* _WHAT THE EXERCISE ASKS_
Copy every line of the entries that has the string "strongly" in it.

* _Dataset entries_
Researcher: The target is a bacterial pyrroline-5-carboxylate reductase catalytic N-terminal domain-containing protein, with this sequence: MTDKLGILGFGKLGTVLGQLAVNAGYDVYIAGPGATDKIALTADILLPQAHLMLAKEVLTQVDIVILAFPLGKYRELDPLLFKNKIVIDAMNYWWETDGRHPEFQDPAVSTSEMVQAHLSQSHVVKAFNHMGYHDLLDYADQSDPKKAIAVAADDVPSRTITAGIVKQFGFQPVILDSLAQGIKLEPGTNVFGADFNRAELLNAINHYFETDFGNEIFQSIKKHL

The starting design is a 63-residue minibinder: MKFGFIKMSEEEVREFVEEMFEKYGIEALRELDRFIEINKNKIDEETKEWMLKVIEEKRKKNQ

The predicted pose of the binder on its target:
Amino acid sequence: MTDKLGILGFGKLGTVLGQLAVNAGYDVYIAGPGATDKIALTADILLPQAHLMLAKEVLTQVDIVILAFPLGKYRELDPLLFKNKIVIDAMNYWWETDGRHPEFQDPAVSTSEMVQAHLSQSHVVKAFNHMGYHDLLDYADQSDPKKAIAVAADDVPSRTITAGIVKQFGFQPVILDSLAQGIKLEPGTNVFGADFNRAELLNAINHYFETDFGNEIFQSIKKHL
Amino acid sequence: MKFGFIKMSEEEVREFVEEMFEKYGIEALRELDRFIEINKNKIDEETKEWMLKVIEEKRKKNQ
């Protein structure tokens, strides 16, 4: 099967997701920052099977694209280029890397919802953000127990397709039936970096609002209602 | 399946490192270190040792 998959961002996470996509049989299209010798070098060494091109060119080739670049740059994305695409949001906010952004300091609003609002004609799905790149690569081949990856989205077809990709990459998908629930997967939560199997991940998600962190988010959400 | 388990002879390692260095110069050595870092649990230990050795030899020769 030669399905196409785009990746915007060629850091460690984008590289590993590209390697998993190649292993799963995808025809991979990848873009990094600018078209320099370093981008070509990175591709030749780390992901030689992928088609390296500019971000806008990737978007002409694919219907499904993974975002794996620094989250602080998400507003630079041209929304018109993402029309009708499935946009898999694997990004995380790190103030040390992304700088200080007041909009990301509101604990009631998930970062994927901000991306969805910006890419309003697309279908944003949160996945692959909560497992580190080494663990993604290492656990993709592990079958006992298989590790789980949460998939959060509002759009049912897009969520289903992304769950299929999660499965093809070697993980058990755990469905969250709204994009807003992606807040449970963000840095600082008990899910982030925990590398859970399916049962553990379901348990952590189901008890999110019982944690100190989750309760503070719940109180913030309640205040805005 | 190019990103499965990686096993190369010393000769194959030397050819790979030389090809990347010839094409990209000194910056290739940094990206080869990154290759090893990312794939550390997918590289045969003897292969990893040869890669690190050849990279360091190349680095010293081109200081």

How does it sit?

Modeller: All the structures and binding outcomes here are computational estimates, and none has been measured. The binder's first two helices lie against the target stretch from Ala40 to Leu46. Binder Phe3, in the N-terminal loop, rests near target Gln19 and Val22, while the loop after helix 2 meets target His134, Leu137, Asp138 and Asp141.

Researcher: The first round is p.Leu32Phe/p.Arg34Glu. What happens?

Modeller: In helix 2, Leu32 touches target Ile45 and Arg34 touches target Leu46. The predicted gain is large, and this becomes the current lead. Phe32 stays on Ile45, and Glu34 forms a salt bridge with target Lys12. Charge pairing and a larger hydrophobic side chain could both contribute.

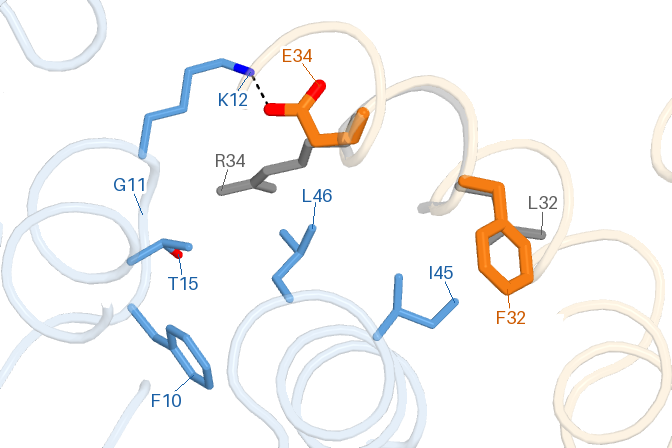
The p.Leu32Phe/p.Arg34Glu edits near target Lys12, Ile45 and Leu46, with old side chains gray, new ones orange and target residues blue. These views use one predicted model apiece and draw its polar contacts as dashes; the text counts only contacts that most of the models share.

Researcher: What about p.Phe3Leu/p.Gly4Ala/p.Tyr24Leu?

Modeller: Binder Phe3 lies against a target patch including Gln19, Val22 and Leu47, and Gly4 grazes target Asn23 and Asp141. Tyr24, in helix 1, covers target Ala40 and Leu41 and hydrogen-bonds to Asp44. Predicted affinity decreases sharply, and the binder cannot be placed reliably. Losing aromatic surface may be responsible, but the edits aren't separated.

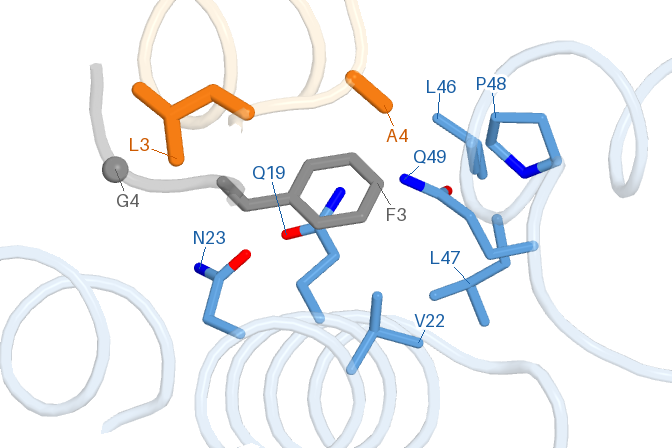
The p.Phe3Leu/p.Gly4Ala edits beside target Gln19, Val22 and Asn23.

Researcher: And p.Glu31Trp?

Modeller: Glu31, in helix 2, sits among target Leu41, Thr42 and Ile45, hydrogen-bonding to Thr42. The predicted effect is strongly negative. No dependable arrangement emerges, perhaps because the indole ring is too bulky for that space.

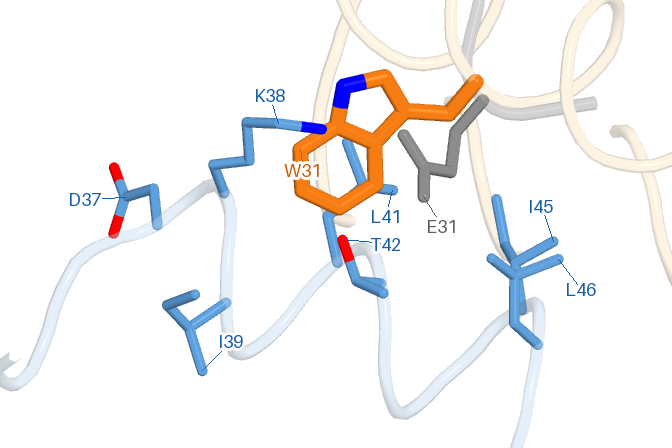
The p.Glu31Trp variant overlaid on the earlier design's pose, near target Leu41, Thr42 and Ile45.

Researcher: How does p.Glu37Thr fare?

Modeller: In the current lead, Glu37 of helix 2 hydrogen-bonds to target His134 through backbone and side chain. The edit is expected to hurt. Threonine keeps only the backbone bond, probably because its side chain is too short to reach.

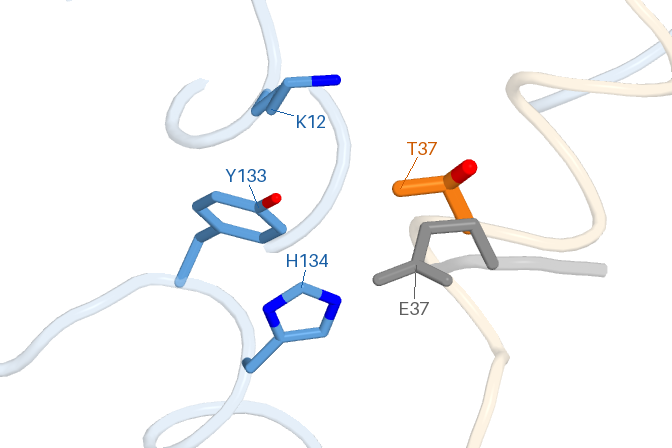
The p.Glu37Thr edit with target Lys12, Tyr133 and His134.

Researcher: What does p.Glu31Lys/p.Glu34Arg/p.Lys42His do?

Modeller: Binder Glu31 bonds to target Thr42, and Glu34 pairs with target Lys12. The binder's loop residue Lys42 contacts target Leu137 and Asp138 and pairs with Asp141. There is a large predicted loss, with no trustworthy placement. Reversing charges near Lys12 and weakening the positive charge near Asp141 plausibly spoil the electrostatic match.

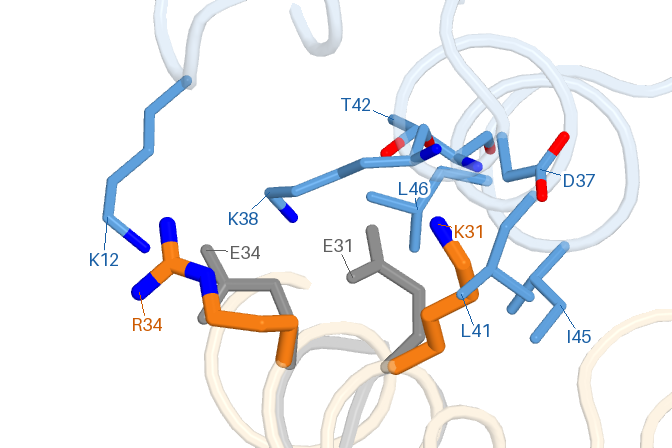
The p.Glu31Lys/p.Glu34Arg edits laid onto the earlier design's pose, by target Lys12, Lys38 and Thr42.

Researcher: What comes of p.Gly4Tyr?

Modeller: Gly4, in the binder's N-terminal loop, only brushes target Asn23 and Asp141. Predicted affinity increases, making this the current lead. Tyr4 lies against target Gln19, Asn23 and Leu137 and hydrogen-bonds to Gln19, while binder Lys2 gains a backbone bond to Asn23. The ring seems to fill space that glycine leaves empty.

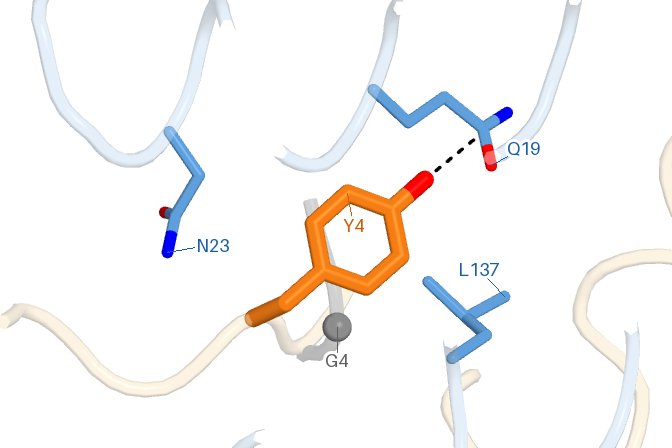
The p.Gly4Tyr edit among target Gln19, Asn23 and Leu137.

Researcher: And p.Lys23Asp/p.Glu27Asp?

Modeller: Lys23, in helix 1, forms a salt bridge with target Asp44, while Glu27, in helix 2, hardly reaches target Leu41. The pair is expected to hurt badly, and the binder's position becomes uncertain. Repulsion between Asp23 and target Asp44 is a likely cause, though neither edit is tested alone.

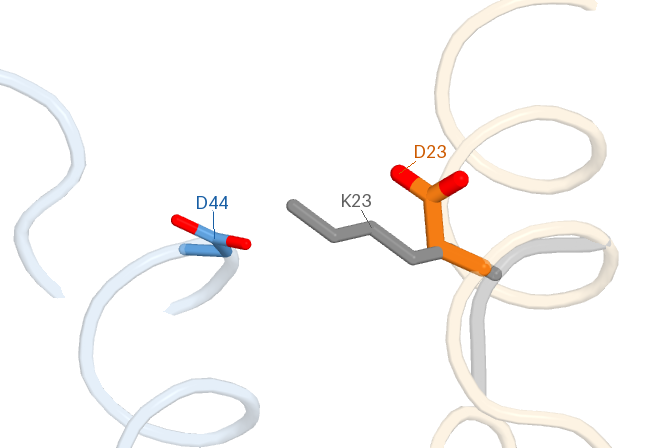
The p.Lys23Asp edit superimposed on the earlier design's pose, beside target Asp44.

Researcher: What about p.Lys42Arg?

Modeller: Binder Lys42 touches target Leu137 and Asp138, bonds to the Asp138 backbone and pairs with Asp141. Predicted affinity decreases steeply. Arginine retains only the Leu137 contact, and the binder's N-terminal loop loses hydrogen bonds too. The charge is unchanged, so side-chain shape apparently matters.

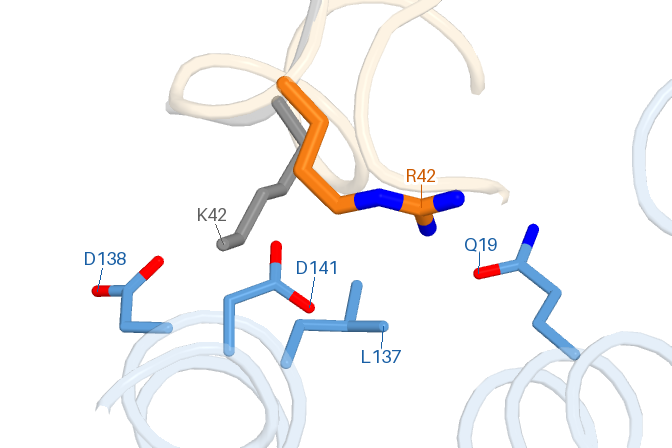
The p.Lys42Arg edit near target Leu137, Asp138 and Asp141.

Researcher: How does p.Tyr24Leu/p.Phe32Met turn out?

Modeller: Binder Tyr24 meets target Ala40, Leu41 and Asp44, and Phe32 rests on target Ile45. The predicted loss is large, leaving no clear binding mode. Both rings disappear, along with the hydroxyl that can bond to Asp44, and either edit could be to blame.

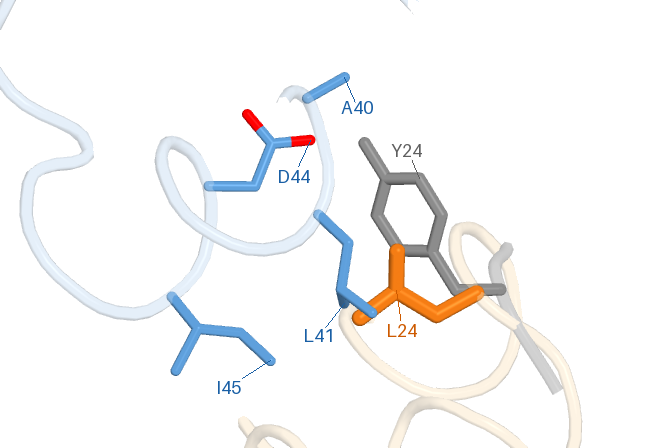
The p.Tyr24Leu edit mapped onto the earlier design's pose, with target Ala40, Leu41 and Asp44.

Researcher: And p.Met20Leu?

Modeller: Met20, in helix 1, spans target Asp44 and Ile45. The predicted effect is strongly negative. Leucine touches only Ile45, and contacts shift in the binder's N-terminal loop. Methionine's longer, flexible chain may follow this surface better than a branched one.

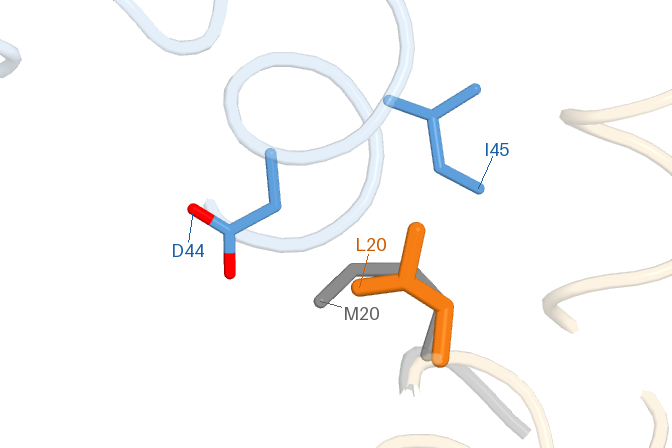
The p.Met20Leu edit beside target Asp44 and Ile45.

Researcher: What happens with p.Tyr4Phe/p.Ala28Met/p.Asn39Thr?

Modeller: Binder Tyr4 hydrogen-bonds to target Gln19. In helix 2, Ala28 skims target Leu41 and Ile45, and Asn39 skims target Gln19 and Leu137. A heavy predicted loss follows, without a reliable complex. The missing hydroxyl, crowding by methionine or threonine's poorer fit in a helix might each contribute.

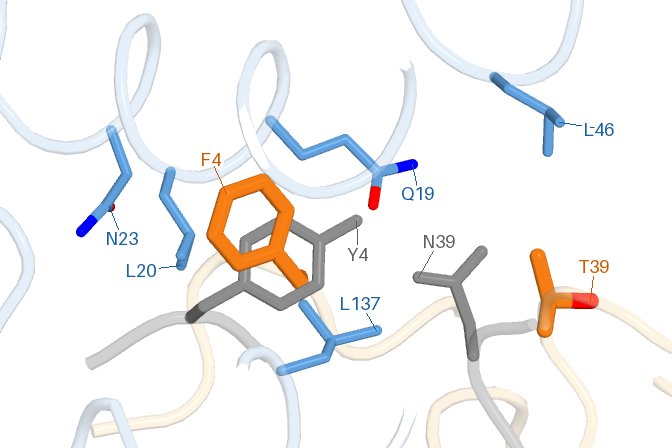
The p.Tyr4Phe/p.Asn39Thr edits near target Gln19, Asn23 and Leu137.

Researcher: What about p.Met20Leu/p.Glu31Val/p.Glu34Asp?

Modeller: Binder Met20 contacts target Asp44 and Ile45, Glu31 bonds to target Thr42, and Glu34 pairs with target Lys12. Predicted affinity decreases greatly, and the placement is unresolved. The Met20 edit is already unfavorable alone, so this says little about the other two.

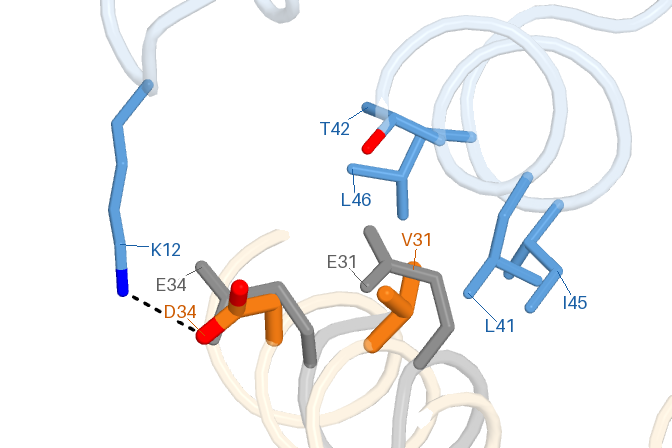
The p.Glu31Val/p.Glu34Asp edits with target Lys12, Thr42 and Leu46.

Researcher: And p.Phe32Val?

* _OUTPUT FOR THIS EXERCISE_
Modeller: Glu31, in helix 2, sits among target Leu41, Thr42 and Ile45, hydrogen-bonding to Thr42. The predicted effect is strongly negative. No dependable arrangement emerges, perhaps because the indole ring is too bulky for that space.
Modeller: Met20, in helix 1, spans target Asp44 and Ile45. The predicted effect is strongly negative. Leucine touches only Ile45, and contacts shift in the binder's N-terminal loop. Methionine's longer, flexible chain may follow this surface better than a branched one.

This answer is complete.